Laparoscopic cholecystectomy for biliary dyskinesia: correlation of preoperative cholecystokinin cholescintigraphy results with postoperative outcome
- PMID: 15054652
- DOI: 10.1007/s00464-003-8145-6
Laparoscopic cholecystectomy for biliary dyskinesia: correlation of preoperative cholecystokinin cholescintigraphy results with postoperative outcome
Abstract
Background: A gallbladder ejection fraction (EF) on cholescintigraphy of less than 35% after cholecystokinin (CCK) has been considered to be pathophysiologic and an indication for laparoscopic cholecystectomy (LC).
Methods: All patients undergoing LC for biliary dyskinesia between 1994 and 2001 were prospectively entered into a database. These patients were retrospectively evaluated with regard to demographics, the number of preoperative studies obtained, postoperative symptoms, and the number of postoperative studies obtained.

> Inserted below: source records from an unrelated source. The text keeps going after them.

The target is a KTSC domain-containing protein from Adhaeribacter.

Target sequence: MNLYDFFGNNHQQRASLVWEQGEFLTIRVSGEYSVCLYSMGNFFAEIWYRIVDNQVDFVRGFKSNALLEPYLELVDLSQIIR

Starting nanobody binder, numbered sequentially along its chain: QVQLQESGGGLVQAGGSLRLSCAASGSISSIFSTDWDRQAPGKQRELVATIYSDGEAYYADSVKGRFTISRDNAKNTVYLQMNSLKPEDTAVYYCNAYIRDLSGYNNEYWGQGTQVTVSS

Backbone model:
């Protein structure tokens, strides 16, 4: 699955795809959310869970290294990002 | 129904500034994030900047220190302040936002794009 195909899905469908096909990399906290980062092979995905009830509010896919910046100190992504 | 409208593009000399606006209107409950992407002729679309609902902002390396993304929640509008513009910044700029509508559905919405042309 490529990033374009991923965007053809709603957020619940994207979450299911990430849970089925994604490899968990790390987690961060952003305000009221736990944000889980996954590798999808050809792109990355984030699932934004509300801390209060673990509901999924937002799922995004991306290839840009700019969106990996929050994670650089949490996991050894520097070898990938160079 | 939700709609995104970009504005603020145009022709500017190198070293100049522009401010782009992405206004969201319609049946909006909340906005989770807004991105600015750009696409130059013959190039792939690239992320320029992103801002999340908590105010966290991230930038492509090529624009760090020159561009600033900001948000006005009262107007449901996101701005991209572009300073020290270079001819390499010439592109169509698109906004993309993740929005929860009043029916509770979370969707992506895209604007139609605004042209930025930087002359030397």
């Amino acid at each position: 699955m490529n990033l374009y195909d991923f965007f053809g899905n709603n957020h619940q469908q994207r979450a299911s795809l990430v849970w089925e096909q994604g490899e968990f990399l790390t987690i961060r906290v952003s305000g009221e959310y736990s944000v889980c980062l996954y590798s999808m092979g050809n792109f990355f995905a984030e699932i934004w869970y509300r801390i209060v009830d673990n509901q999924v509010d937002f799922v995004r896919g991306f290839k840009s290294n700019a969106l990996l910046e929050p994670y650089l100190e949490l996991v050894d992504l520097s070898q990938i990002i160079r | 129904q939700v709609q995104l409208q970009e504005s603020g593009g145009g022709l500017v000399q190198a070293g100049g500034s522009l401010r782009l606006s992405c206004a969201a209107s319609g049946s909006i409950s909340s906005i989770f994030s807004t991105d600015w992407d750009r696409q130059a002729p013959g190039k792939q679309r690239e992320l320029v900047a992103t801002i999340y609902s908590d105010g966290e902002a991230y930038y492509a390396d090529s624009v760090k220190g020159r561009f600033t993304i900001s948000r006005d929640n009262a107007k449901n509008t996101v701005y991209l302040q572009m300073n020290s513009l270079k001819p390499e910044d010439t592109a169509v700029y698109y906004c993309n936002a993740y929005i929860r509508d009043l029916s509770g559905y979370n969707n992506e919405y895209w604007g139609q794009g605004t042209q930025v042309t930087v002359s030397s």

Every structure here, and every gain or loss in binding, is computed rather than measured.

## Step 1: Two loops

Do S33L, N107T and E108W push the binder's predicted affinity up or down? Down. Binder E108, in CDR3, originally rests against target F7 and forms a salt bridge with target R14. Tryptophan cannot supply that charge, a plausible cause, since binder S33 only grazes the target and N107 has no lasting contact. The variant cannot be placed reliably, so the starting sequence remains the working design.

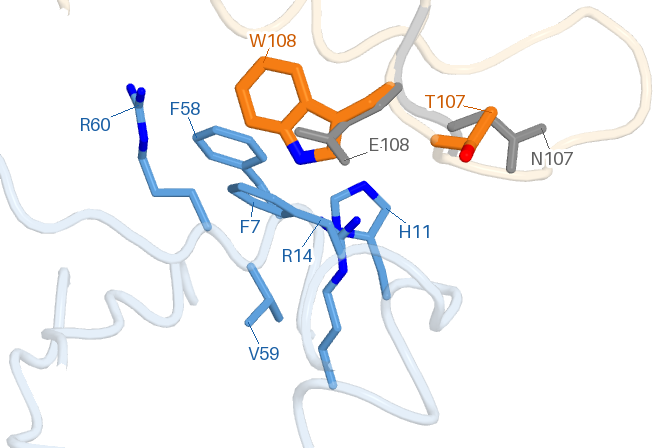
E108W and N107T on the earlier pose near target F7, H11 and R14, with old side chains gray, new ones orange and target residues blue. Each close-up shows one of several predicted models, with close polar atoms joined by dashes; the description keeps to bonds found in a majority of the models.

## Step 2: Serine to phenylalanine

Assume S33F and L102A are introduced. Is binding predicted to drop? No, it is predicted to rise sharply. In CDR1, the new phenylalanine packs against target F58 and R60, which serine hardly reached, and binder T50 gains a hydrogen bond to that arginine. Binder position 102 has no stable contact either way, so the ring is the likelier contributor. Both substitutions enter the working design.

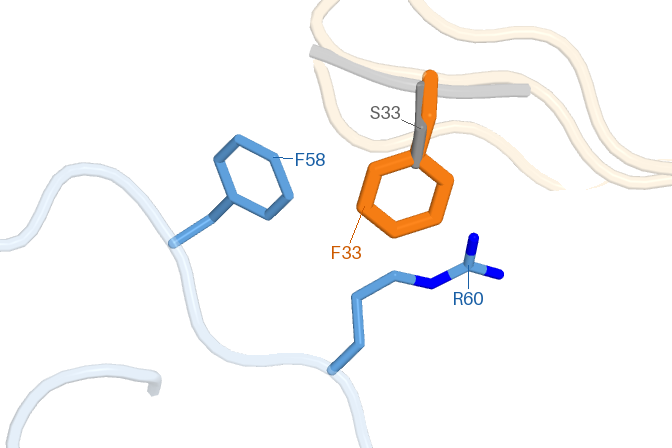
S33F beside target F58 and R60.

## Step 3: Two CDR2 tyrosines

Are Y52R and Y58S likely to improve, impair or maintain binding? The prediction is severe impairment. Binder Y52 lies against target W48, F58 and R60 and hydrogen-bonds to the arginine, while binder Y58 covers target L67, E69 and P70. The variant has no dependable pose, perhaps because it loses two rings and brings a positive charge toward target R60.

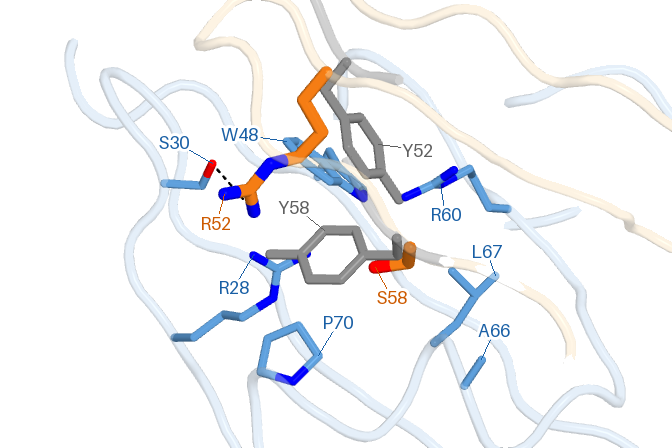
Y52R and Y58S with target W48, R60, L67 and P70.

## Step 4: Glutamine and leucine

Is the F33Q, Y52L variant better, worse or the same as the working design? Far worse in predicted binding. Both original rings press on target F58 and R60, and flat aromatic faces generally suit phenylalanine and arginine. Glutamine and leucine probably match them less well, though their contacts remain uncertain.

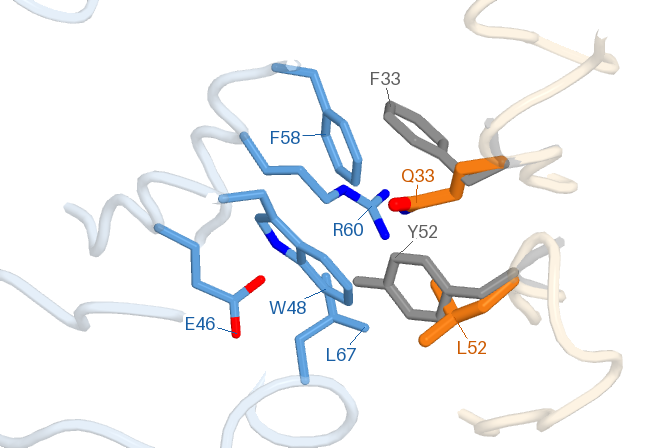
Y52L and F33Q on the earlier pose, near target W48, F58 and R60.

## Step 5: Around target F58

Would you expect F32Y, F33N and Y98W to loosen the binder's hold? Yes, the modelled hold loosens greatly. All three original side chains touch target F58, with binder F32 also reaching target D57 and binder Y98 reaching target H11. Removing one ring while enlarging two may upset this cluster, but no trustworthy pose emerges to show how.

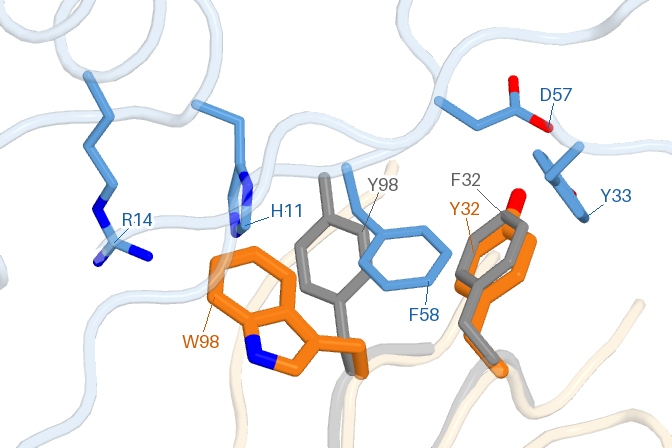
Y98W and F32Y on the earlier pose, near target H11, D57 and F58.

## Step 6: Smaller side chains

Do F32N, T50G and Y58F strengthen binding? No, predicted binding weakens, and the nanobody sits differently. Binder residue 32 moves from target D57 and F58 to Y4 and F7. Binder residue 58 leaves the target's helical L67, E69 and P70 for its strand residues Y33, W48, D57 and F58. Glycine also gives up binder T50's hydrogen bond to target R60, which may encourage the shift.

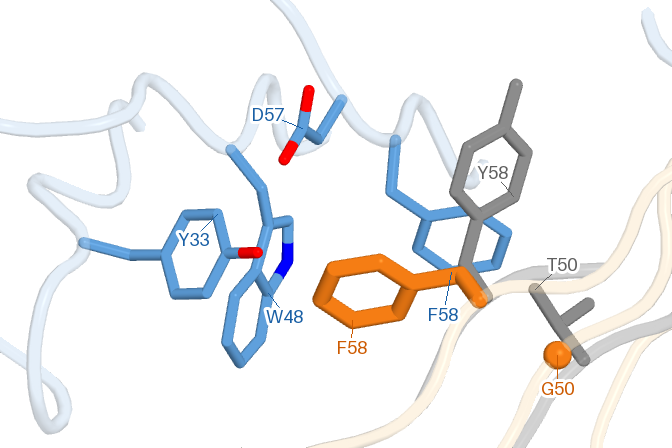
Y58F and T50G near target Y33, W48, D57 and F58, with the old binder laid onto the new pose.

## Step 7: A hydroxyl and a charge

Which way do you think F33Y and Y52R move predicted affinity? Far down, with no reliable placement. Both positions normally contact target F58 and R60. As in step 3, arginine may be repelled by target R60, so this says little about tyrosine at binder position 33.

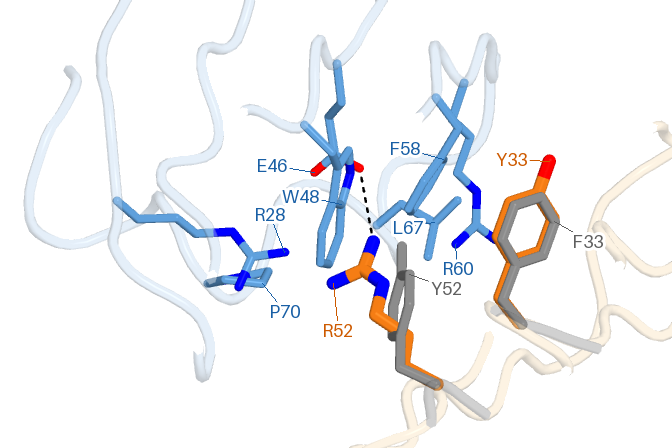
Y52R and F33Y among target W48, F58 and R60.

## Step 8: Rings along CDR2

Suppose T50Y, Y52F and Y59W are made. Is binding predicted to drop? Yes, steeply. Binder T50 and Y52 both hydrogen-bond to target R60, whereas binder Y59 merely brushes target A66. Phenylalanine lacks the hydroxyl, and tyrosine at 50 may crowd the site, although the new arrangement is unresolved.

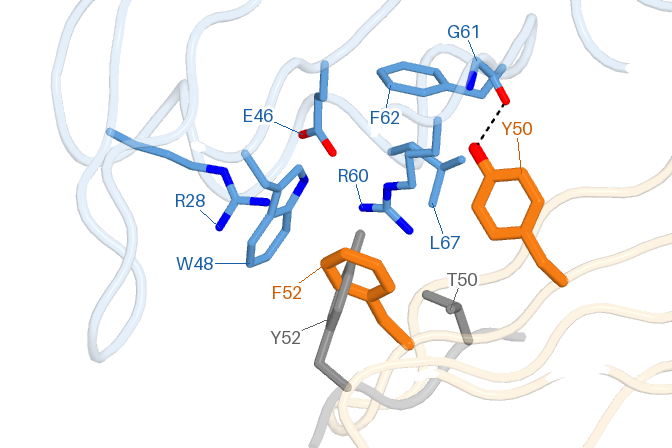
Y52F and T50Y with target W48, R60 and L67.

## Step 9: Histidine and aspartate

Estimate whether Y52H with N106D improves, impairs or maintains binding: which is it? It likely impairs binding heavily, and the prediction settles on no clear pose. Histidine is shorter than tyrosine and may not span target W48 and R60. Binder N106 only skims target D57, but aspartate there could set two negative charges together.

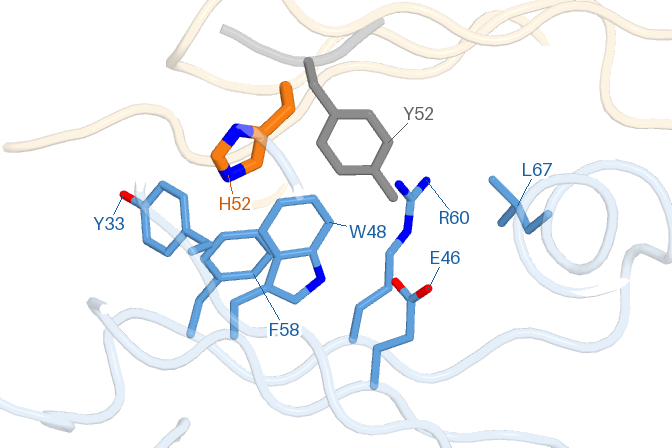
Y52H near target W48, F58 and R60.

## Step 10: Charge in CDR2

Results: Sixty patients underwent LC for biliary dyskinesia. The mean gallbladder EF was 14%, and 75% of patients were asymptomatic postoperatively. Persistent symptoms prompted further investigation in 6% of patients with a gallbladder EF <14% and in 35% of patients with an EF between 14 and 35% (p = 0.05).
Conclusion: Laparoscopic cholecystectomy alleviated symptoms in 94% of patients with a gallbladder EF <14% after CCK injection. The diagnostic significance of a preoperative CCK cholescintigram (EF 14-35%) needs further investigation.